Querem é eliminar o voto popular, livre e secreto. É grave. Querem uma paz constituinte. Isso não existe. Há uma Constituição e temos de cumpri-la. Essa Constituinte é uma fraude. Não permitiremos. Querem eternizar essa ditadura.
Antes, o governo prendeu Leopoldo e cassou os direitos políticos de Henrique Capriles (outro líder da oposição).
As pessoas rejeitam Maduro, e ele quer se manter no poder de qualquer jeito. Tirou das pessoas o que há de mais sagrado: comida, medicamentos, vida, justiça. Come-se no lixo. E em nenhuma eleição eles ganhariam. Por isso, a constituinte, porque perderiam em todas as situações. Mas a democracia é assim, e vamos lutar nas ruas para que haja eleições, sem presos políticos e sem desabilitações de políticos.
A Venezuela chega a um limite?
Sim, e por isso fazem qualquer coisa para se manter no poder. Matam jovens. Não querem que protestem, mas continuaremos protestando. Conseguiremos mudanças pacíficas, eleitorais e constitucionais.
Como conseguir mudanças pacíficas?
Com pressão, assim como conseguimos entrar na prisão. Não queriam deixar que víssemos Leopoldo, mas pressionamos e conseguimos, de forma pacífica. A Venezuela protestará até ter uma solução. Maduro está golpeado. O mundo inteiro já reconhece a Venezuela como uma ditadura.

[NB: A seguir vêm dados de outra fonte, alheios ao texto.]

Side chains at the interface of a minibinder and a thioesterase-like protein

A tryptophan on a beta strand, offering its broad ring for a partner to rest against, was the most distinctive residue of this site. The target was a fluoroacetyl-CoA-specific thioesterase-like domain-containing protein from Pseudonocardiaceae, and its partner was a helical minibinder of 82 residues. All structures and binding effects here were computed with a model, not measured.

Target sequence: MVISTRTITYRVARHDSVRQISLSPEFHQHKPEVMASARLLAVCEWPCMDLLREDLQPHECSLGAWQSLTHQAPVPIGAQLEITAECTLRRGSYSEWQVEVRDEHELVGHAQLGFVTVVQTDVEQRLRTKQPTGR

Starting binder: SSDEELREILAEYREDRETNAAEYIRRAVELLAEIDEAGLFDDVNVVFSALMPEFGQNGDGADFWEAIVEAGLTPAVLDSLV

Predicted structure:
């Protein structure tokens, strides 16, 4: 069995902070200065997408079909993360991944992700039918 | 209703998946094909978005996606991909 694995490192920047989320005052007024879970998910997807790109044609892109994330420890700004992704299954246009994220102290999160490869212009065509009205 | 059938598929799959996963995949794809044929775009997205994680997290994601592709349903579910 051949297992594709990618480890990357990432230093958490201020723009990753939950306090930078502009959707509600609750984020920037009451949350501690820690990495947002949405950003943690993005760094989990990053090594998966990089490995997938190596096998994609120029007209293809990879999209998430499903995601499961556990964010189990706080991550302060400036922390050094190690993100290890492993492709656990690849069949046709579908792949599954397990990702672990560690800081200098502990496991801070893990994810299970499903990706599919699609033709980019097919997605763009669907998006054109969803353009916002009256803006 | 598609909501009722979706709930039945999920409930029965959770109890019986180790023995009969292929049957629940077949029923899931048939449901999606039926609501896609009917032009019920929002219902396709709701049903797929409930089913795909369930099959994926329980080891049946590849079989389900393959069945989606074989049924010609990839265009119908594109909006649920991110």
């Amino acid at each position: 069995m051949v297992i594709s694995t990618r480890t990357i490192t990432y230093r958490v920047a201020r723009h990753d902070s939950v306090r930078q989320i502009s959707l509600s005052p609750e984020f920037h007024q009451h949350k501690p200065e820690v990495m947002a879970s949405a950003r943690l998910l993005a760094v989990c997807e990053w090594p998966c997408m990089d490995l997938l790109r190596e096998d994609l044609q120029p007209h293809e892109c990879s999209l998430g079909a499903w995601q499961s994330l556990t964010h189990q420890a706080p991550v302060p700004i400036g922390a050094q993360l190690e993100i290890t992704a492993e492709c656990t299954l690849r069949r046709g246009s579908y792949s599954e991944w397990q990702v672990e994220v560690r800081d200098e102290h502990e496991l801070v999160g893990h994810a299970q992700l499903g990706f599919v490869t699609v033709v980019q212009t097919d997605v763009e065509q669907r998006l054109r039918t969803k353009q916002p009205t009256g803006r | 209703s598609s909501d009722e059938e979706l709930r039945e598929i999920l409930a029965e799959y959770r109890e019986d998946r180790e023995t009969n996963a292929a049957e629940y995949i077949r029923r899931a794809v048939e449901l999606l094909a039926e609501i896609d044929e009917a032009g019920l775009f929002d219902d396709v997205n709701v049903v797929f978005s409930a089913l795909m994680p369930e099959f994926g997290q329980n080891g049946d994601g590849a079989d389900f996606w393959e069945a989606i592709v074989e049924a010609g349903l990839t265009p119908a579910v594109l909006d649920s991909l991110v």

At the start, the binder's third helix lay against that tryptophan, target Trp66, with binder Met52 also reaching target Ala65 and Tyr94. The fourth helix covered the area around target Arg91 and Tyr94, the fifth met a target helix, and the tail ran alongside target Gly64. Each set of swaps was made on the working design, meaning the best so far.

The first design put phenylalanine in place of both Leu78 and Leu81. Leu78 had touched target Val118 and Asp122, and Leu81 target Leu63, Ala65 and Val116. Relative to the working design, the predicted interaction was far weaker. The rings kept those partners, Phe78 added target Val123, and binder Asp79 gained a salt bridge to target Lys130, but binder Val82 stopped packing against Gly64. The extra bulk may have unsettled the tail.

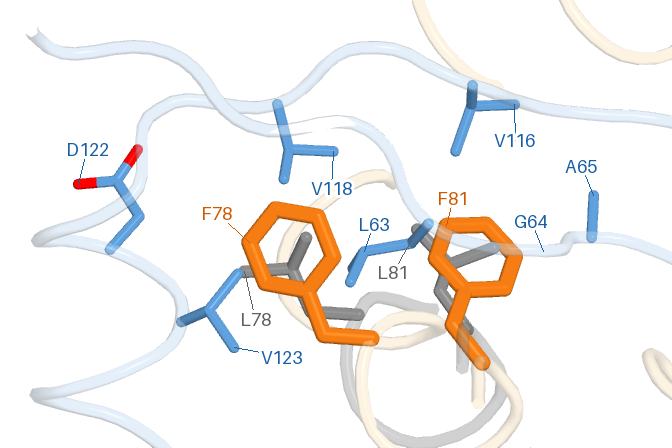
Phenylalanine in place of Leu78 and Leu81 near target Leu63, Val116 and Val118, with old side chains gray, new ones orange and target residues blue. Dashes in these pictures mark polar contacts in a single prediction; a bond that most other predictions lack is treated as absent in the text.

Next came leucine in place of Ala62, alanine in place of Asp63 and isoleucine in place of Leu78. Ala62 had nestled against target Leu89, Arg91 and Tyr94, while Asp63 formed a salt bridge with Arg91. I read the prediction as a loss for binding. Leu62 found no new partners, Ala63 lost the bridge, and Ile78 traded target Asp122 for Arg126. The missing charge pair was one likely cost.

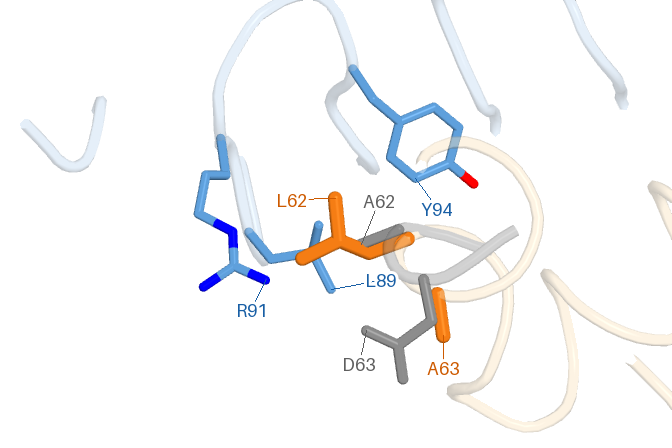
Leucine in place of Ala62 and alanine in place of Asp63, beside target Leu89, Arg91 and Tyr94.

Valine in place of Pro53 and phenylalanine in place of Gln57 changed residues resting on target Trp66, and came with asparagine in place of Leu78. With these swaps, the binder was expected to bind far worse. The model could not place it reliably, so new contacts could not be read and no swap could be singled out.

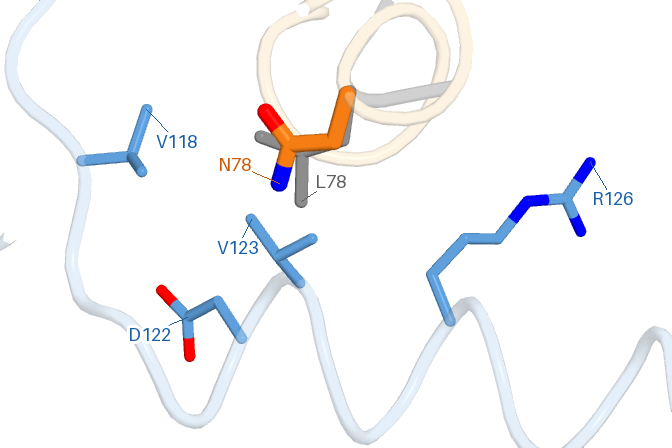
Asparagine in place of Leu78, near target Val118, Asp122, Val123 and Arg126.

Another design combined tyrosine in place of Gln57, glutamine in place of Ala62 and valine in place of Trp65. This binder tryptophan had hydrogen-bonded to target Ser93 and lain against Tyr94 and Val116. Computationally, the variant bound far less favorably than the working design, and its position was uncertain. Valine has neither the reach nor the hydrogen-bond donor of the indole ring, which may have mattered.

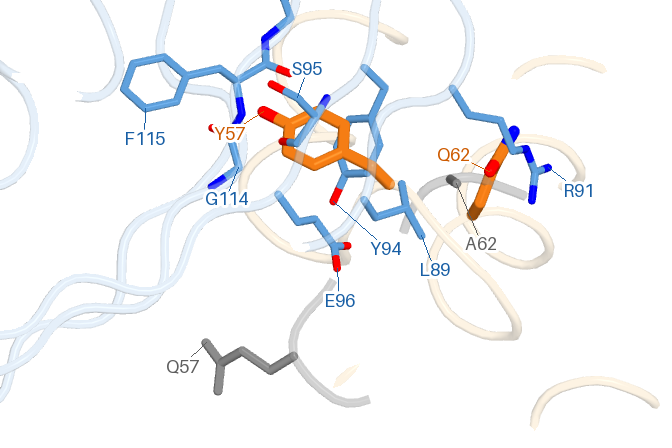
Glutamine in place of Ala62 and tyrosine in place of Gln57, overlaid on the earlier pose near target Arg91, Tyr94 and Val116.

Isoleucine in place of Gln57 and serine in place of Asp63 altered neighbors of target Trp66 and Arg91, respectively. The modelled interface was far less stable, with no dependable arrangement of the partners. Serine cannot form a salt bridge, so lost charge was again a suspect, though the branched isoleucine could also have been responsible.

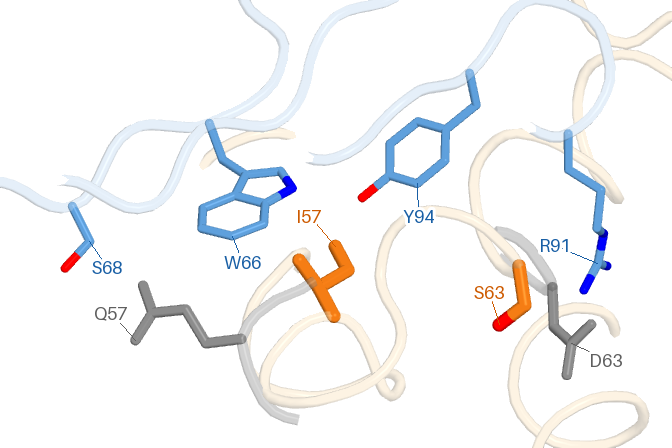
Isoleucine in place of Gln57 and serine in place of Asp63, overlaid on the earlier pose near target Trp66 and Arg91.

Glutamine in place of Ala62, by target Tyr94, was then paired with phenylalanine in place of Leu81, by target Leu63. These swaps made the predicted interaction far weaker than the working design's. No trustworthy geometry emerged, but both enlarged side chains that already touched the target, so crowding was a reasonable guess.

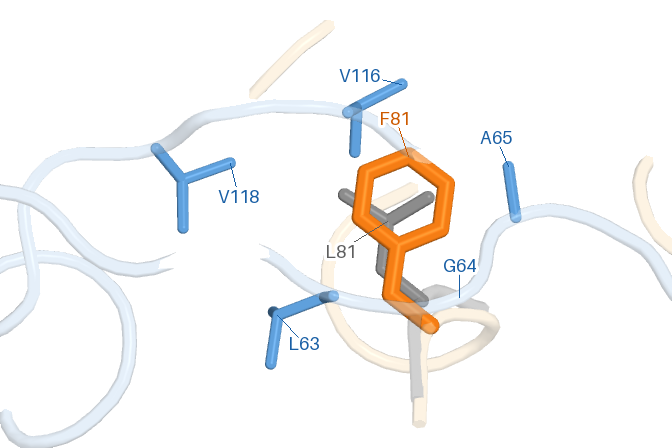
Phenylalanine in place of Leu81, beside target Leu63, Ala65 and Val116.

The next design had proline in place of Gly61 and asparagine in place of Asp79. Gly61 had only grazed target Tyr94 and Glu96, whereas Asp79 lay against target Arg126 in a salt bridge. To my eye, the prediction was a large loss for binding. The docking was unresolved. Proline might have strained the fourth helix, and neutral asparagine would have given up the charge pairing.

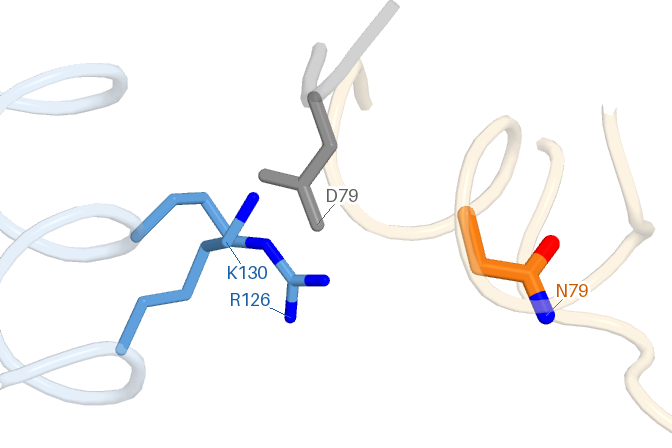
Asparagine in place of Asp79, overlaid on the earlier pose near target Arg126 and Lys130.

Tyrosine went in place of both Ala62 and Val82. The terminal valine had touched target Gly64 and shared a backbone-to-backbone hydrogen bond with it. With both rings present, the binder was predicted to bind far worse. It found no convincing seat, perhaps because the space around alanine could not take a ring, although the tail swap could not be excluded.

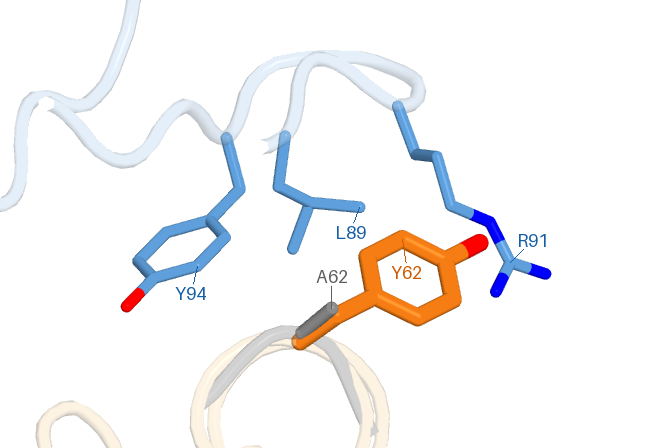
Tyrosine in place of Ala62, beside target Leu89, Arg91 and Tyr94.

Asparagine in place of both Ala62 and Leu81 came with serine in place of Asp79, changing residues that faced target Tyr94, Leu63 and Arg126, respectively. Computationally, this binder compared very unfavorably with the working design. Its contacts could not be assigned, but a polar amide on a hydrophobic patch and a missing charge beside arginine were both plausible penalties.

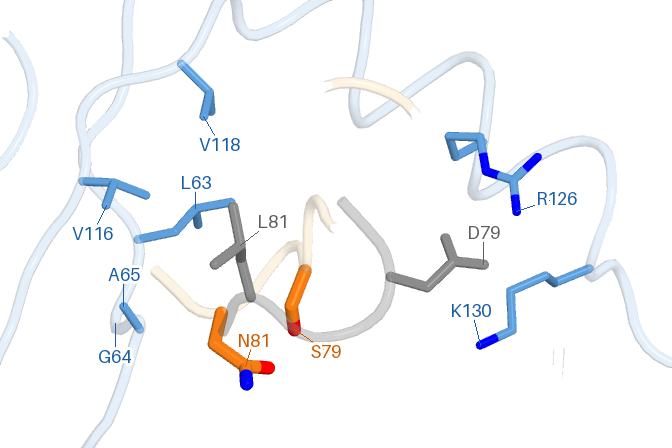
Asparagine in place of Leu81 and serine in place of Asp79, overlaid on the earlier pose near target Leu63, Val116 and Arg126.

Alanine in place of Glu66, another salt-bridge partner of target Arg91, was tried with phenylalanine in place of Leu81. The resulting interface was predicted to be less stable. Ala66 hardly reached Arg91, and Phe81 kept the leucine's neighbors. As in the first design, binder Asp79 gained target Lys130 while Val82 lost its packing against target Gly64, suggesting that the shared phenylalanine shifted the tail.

Leopoldo quer ser presidente?
Está pronto para ser candidato, prepara-se muito. Quer dividir com todos os partidos da oposição um governo que resgate a Venezuela, com sua riqueza, sua economia, o progresso, a estabilidade, a confiança nos investimentos e os direitos humanos, os direitos à moradia, aos medicamentos, à alimentação, ao livre trânsito.
Há Henrique Capriles, como outro líder de uma oposição tradicionalmente dividida. Haveria uma prévia?
Sempre foi fraturada, mas o governo diz que hoje não temos unidade, e isso é falso. Nunca estivemos tão unidos. A oposição está comprometida, nas ruas. Faremos uma primária para que as pessoas escolham o candidato que querem. E essa pessoa será o candidato presidencial.